(Stored entries)

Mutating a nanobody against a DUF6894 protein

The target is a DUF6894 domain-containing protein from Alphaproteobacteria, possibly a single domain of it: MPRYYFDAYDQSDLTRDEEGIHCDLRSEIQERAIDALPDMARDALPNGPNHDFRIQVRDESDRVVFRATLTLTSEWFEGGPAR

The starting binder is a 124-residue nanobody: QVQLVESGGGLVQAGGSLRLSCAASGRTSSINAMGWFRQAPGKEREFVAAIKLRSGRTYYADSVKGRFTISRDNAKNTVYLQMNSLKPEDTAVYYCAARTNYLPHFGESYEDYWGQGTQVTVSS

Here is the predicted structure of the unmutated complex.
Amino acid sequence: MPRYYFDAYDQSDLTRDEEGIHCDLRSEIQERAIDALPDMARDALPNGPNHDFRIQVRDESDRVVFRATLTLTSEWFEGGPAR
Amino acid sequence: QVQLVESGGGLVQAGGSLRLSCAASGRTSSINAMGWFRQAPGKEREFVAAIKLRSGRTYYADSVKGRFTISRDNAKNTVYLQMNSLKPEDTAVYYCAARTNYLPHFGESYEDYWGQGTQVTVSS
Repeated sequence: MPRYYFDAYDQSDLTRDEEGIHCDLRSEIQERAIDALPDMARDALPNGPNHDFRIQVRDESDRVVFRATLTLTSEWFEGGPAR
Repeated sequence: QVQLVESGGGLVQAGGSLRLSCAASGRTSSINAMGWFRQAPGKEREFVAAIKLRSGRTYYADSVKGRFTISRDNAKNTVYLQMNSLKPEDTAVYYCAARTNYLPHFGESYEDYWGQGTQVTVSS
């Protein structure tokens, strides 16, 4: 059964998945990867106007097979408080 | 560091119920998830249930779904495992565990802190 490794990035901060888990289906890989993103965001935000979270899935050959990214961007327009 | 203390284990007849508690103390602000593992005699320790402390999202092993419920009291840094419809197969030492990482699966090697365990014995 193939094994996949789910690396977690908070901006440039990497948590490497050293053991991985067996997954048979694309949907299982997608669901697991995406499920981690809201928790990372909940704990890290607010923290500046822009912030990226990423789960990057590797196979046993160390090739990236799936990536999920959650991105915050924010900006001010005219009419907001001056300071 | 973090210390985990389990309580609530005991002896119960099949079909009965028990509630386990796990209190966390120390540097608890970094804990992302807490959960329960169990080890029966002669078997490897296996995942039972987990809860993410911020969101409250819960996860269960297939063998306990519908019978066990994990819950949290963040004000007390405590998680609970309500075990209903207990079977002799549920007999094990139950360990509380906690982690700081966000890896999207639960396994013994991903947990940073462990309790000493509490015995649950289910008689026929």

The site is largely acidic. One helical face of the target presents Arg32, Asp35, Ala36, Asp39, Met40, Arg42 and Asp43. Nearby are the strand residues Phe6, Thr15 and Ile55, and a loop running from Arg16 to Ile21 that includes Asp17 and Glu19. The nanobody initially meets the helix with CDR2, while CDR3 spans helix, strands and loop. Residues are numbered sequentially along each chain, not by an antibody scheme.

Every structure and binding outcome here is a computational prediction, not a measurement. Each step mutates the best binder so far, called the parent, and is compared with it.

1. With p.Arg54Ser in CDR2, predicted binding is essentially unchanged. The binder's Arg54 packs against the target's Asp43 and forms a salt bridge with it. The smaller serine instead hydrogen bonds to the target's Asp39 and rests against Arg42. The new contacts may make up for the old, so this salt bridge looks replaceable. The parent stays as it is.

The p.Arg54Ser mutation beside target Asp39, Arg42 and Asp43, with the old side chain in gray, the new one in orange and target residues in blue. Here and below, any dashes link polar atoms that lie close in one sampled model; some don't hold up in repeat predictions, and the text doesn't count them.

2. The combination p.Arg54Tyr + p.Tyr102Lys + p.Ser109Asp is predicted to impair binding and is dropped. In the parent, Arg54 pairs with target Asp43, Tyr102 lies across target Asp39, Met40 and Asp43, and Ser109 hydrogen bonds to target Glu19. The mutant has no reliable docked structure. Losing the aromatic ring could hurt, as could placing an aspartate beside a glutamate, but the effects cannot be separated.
--
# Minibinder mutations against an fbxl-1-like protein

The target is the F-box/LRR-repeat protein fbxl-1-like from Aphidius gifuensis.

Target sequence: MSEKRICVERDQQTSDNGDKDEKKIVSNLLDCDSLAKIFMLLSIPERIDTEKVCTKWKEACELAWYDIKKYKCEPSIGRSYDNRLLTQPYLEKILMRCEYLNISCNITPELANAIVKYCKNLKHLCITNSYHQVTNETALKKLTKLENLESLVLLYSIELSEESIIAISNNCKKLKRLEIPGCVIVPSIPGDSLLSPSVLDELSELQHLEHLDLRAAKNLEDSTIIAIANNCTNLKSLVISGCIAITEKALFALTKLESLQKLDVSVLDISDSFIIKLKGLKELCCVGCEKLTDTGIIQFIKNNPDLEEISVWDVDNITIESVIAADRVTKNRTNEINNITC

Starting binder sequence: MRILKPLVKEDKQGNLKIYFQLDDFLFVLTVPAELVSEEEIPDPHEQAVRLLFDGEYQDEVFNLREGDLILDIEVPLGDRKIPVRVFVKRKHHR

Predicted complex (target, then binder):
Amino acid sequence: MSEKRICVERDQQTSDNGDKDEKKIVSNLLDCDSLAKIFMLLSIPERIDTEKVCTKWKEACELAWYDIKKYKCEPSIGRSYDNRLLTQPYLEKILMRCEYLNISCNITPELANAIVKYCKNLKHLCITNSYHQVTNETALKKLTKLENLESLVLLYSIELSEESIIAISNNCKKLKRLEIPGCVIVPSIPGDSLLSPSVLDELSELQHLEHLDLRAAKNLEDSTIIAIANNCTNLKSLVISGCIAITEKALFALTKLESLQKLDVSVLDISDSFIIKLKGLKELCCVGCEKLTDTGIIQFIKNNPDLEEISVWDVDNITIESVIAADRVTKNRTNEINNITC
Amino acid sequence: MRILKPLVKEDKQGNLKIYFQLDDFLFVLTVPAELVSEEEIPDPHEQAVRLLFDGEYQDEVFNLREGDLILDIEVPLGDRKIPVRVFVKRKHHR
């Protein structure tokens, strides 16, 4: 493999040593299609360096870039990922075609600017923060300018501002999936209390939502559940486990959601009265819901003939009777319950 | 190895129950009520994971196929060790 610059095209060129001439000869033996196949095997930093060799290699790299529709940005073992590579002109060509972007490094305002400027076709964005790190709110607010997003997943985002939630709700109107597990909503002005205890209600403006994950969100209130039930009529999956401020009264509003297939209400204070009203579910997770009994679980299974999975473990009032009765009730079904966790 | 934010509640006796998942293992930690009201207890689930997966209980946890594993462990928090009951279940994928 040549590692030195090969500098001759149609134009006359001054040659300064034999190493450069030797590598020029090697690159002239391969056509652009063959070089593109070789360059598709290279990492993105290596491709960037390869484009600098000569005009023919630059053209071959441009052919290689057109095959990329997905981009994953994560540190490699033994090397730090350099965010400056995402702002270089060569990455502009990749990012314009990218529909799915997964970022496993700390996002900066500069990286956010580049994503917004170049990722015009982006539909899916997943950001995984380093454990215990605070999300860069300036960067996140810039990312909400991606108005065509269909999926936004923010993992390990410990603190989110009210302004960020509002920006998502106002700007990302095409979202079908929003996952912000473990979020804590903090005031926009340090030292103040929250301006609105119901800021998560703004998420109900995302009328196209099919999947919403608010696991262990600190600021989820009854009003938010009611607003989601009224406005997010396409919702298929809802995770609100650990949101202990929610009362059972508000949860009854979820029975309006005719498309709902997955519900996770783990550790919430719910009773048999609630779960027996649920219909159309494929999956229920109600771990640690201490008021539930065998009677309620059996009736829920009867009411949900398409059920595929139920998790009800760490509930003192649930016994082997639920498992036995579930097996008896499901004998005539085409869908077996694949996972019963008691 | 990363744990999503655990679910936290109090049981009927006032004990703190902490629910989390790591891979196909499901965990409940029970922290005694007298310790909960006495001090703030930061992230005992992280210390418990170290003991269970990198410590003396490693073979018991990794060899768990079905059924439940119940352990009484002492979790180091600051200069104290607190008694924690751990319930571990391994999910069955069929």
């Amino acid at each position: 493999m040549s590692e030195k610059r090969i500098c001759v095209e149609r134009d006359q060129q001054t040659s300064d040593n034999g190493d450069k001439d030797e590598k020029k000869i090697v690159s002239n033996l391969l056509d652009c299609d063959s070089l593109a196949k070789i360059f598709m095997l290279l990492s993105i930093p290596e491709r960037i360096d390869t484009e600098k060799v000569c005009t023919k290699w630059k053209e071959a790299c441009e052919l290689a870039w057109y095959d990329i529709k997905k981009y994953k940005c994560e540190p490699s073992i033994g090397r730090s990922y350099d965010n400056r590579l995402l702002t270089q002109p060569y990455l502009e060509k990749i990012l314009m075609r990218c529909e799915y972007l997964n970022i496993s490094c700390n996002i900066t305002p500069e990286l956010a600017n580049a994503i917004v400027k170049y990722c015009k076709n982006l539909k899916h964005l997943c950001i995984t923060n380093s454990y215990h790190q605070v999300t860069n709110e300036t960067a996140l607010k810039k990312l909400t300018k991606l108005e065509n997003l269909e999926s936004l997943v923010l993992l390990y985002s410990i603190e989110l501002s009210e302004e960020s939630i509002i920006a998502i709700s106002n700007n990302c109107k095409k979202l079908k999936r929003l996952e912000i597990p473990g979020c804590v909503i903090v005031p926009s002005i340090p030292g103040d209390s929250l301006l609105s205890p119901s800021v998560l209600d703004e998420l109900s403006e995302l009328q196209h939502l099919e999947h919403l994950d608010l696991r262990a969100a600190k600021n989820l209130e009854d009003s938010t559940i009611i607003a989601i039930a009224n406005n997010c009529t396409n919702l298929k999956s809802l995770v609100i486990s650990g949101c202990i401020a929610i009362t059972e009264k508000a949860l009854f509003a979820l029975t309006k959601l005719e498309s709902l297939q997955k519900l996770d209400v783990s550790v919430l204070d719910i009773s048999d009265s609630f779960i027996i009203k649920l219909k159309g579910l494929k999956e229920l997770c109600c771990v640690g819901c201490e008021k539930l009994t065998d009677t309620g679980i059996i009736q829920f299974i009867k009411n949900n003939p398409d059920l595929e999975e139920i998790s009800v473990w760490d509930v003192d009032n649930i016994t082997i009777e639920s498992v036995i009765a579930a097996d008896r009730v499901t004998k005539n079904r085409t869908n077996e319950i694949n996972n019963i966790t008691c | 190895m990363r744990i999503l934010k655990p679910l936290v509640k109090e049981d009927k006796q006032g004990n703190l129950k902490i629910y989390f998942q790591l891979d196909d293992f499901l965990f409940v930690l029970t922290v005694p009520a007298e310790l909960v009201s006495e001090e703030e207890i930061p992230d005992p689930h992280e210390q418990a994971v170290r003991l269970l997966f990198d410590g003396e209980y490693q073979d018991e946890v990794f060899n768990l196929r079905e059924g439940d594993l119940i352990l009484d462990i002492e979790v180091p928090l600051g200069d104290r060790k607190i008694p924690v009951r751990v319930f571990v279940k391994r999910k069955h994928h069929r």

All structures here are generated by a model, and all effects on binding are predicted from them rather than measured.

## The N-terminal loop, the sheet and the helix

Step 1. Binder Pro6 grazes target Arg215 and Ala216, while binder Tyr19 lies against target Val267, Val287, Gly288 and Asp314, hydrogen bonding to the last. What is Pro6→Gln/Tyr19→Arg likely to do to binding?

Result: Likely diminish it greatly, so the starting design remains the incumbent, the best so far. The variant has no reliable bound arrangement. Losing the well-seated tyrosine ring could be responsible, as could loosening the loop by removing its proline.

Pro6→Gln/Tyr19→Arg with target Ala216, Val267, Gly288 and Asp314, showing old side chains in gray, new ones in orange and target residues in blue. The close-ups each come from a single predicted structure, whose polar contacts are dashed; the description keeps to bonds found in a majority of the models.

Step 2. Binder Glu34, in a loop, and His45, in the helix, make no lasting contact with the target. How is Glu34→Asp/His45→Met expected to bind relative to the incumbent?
* * *
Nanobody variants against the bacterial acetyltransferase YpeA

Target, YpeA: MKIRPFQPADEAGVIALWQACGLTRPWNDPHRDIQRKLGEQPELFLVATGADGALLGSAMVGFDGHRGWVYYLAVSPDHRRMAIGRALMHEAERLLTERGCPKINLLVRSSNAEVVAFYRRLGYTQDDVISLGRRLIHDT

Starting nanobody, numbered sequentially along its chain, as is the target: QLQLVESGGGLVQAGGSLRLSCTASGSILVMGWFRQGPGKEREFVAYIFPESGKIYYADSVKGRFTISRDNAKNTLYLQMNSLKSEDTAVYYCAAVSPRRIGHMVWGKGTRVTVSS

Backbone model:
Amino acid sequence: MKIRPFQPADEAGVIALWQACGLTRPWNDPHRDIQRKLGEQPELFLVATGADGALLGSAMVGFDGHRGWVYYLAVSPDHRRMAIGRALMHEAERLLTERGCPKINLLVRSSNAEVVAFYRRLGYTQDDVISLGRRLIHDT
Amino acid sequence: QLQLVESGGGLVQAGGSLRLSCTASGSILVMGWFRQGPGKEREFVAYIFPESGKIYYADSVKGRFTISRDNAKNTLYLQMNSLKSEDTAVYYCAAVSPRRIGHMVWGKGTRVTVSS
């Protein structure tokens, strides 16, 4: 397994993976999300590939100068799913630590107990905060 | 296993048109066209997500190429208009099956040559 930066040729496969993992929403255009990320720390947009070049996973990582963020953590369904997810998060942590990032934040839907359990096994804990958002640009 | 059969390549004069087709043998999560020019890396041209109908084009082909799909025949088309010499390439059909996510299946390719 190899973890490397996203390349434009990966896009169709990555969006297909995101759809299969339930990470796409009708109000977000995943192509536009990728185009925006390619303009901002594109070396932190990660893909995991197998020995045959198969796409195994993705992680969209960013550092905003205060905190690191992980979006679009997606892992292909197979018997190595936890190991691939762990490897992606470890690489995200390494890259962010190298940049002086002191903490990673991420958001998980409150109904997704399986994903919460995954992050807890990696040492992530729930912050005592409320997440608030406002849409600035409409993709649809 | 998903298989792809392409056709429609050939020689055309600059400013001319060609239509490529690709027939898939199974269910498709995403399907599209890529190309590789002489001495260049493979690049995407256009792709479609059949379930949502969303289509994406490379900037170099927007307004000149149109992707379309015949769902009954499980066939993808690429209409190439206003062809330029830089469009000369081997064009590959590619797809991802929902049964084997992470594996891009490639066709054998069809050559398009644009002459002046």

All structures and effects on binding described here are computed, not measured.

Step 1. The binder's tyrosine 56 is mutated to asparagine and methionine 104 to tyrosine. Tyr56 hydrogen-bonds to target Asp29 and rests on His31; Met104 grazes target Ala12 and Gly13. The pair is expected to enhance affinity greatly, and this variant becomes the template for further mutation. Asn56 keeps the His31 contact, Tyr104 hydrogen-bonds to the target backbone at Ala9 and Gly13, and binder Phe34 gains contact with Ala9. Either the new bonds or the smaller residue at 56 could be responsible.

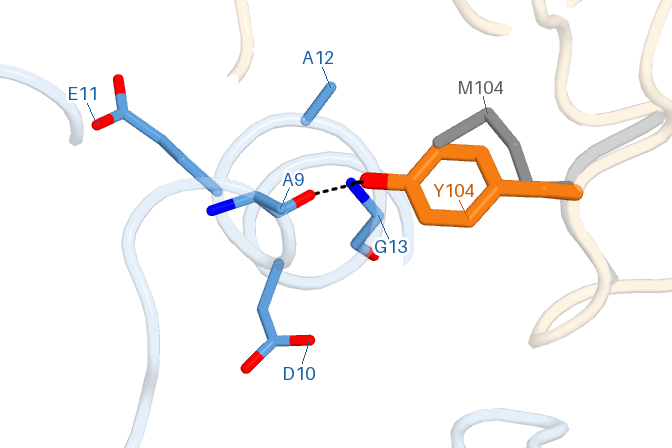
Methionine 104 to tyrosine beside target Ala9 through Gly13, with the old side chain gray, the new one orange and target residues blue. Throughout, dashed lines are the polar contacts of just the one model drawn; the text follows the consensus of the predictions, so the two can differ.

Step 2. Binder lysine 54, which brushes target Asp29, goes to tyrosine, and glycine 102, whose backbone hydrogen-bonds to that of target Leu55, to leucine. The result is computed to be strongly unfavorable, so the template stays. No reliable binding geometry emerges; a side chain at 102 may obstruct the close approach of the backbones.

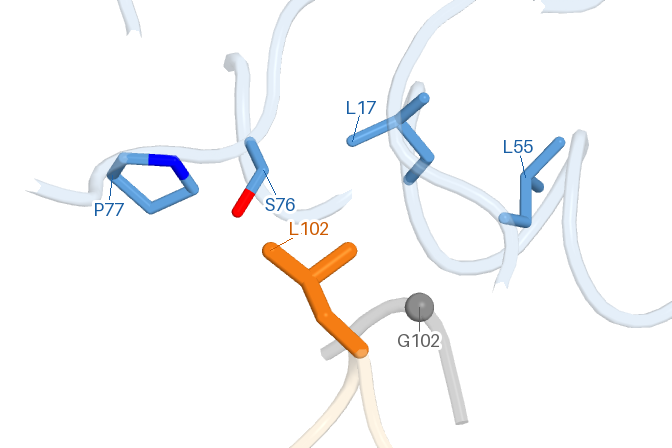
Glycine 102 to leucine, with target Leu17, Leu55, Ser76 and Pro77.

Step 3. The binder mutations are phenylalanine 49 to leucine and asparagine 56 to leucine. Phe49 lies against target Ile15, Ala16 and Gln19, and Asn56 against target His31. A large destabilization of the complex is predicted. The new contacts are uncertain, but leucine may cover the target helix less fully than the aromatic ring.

### Work task
Find "asparagine" in the preceding records. Copy each line that holds it.

### Answer space
Step 1. The binder's tyrosine 56 is mutated to asparagine and methionine 104 to tyrosine. Tyr56 hydrogen-bonds to target Asp29 and rests on His31; Met104 grazes target Ala12 and Gly13. The pair is expected to enhance affinity greatly, and this variant becomes the template for further mutation. Asn56 keeps the His31 contact, Tyr104 hydrogen-bonds to the target backbone at Ala9 and Gly13, and binder Phe34 gains contact with Ala9. Either the new bonds or the smaller residue at 56 could be responsible.
Step 3. The binder mutations are phenylalanine 49 to leucine and asparagine 56 to leucine. Phe49 lies against target Ile15, Ala16 and Gln19, and Asn56 against target His31. A large destabilization of the complex is predicted. The new contacts are uncertain, but leucine may cover the target helix less fully than the aromatic ring.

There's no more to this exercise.